• _Try it_:
Reproduce word for word, from the entries below, the line with "# A nanobody", the line with "This is the", and every line between them, and nothing more.

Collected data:
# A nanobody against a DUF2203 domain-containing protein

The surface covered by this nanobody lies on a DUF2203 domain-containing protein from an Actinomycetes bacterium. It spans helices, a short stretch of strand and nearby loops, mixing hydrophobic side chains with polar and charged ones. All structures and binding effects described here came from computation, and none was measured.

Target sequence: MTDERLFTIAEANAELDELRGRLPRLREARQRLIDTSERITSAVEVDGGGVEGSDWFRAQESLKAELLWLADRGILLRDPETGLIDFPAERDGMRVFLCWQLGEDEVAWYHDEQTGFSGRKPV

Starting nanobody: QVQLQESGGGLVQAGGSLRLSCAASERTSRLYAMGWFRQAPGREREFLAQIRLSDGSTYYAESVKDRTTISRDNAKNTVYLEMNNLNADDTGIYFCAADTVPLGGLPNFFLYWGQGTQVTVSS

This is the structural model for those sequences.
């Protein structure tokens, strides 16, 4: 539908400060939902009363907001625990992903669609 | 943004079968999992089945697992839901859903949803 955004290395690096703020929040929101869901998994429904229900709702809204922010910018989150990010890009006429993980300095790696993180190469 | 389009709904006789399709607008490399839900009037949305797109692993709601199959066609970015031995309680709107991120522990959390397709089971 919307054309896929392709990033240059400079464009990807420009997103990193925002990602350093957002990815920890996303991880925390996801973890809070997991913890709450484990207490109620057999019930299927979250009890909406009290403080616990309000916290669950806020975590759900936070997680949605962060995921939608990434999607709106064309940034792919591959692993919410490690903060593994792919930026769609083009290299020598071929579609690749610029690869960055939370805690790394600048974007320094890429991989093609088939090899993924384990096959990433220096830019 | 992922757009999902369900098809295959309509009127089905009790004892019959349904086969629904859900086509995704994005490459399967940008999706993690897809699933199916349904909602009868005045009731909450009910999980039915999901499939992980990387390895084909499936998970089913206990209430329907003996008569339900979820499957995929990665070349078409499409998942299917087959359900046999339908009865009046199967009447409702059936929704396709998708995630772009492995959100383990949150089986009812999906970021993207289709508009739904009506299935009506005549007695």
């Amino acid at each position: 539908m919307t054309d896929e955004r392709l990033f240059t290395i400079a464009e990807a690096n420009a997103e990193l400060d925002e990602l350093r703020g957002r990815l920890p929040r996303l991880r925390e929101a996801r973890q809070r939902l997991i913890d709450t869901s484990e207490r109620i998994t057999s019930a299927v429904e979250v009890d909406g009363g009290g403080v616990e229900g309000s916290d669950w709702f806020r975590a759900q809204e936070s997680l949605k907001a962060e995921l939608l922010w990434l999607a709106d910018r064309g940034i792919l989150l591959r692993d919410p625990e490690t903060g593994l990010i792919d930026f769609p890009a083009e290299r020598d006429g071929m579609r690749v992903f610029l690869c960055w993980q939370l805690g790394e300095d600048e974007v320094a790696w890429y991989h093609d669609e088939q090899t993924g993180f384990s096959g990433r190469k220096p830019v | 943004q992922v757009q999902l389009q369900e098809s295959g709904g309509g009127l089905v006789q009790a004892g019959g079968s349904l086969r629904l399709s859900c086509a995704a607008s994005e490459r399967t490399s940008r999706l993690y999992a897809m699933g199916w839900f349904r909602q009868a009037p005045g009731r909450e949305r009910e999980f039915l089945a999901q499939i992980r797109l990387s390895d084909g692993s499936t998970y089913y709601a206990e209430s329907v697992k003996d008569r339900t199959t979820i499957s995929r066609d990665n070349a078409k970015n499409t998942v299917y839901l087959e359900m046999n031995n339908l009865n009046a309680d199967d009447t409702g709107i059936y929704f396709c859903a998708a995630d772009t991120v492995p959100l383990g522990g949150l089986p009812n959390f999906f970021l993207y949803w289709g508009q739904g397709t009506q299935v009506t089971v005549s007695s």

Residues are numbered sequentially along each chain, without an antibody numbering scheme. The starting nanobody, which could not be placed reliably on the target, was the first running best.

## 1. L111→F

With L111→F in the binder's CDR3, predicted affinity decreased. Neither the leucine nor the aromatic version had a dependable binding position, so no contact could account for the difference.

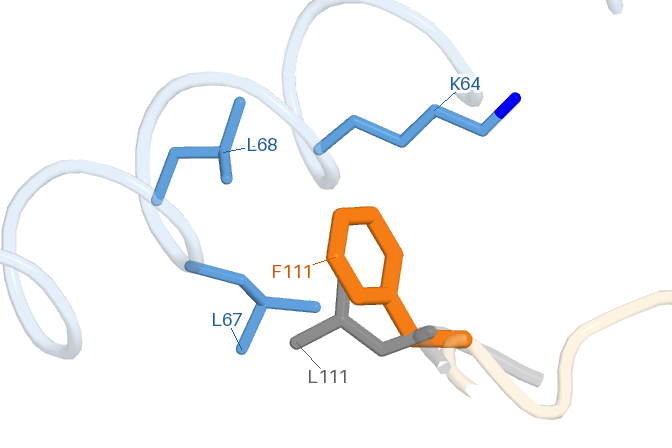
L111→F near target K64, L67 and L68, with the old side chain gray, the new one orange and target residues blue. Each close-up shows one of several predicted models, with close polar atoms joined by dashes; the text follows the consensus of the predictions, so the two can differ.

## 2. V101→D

--

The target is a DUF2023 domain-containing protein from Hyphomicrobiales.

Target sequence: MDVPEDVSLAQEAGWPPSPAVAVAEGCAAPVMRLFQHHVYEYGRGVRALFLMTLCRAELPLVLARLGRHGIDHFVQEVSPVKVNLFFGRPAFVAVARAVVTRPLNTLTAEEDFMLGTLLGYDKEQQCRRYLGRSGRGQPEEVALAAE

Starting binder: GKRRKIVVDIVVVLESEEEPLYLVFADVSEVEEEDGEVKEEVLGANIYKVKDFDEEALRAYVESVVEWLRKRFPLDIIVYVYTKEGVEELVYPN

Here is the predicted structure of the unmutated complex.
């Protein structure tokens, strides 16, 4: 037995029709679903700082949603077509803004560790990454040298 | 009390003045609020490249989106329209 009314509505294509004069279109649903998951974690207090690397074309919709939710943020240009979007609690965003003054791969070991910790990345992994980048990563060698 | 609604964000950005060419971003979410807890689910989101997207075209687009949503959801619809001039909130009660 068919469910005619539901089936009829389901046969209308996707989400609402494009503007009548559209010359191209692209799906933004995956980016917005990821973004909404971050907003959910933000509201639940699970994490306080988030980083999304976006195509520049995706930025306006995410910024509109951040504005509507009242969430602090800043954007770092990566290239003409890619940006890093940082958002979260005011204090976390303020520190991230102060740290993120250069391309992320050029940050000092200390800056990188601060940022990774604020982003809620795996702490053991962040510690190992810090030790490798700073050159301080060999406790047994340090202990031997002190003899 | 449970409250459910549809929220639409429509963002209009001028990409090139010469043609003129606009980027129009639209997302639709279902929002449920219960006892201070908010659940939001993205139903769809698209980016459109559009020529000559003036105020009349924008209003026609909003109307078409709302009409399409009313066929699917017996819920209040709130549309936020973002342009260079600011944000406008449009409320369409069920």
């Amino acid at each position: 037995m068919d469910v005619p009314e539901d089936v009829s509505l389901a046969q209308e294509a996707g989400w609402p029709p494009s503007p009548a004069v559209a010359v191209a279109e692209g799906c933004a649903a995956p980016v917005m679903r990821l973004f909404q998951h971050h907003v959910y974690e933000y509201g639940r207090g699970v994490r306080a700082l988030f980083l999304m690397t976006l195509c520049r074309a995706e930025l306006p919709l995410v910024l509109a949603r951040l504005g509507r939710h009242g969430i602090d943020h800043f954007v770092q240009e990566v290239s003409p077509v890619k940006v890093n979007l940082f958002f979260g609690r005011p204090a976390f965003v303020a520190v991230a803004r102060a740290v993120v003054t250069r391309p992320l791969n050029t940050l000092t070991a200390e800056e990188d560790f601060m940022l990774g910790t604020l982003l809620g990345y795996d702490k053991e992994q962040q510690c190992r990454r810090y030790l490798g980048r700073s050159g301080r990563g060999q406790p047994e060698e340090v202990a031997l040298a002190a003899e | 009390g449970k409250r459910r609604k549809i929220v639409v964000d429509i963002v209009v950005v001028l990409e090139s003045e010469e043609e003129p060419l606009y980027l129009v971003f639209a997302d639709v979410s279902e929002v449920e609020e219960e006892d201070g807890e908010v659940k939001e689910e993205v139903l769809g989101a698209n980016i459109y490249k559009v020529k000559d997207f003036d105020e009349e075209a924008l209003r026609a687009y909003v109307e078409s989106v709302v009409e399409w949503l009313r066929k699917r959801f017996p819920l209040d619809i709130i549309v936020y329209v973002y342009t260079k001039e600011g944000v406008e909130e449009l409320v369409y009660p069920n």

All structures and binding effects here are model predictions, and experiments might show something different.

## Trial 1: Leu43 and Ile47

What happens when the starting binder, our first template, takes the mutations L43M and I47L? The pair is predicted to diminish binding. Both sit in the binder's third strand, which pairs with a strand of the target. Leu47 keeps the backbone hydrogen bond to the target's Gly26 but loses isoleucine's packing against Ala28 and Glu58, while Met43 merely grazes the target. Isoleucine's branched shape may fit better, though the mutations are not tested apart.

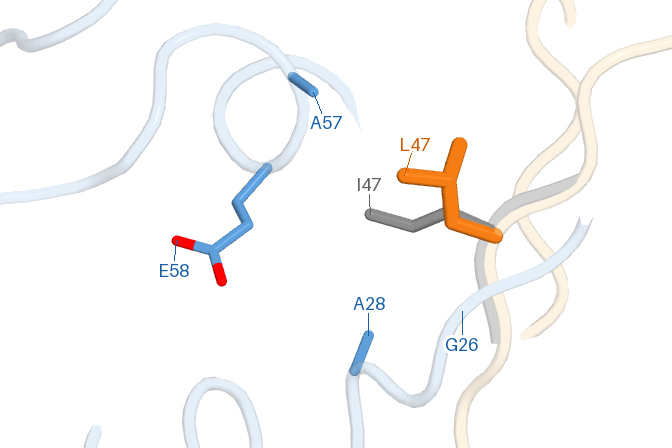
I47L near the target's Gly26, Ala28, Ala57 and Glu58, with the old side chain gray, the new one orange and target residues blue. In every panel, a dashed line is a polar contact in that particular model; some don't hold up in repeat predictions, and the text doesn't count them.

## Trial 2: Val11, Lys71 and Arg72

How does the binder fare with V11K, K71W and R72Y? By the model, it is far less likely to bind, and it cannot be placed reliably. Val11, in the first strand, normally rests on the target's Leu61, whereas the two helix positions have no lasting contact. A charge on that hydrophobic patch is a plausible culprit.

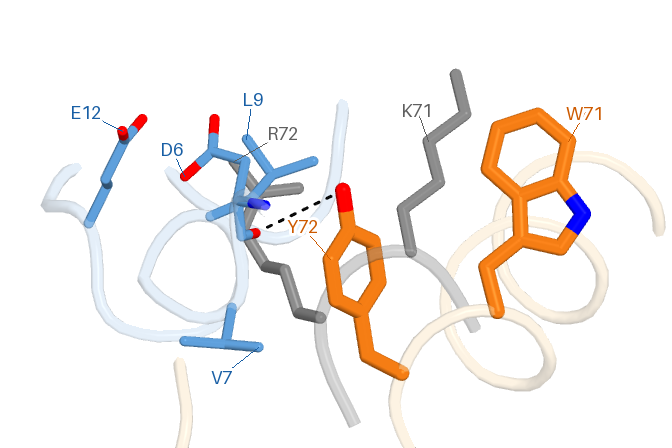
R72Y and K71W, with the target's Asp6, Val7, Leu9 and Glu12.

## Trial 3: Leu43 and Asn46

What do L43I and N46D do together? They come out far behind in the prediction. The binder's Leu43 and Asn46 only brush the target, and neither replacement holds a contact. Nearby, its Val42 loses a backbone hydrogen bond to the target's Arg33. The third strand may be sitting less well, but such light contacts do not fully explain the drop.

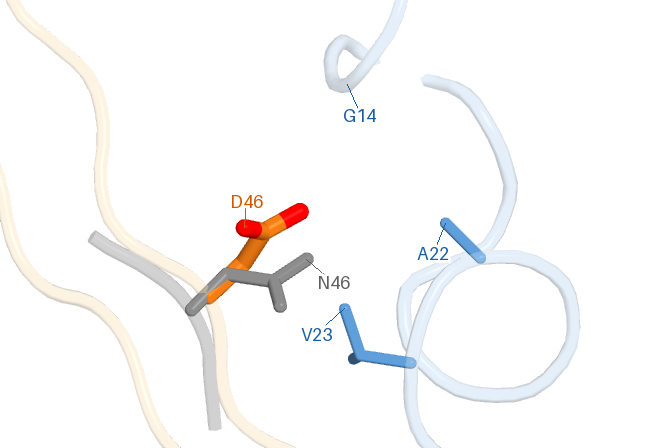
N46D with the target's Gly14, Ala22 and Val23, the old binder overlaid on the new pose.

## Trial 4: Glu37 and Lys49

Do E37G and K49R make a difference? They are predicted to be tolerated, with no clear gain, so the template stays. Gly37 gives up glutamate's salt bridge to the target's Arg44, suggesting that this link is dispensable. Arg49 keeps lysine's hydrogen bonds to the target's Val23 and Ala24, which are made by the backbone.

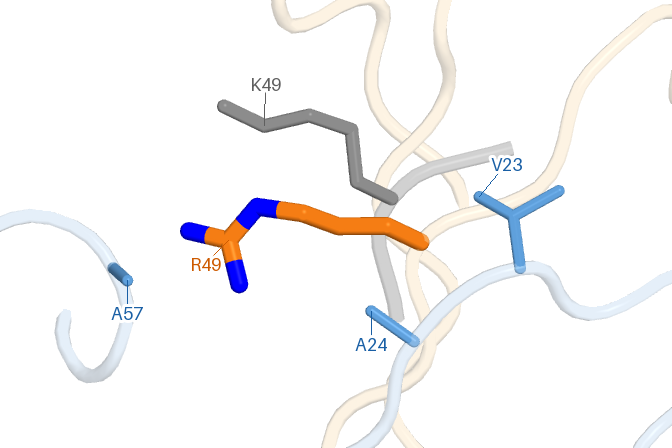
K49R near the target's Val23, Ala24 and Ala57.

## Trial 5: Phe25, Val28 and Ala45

• _Answer box_:
# A nanobody against a DUF2203 domain-containing protein

The surface covered by this nanobody lies on a DUF2203 domain-containing protein from an Actinomycetes bacterium. It spans helices, a short stretch of strand and nearby loops, mixing hydrophobic side chains with polar and charged ones. All structures and binding effects described here came from computation, and none was measured.

Target sequence: MTDERLFTIAEANAELDELRGRLPRLREARQRLIDTSERITSAVEVDGGGVEGSDWFRAQESLKAELLWLADRGILLRDPETGLIDFPAERDGMRVFLCWQLGEDEVAWYHDEQTGFSGRKPV

Starting nanobody: QVQLQESGGGLVQAGGSLRLSCAASERTSRLYAMGWFRQAPGREREFLAQIRLSDGSTYYAESVKDRTTISRDNAKNTVYLEMNNLNADDTGIYFCAADTVPLGGLPNFFLYWGQGTQVTVSS

This is the structural model for those sequences.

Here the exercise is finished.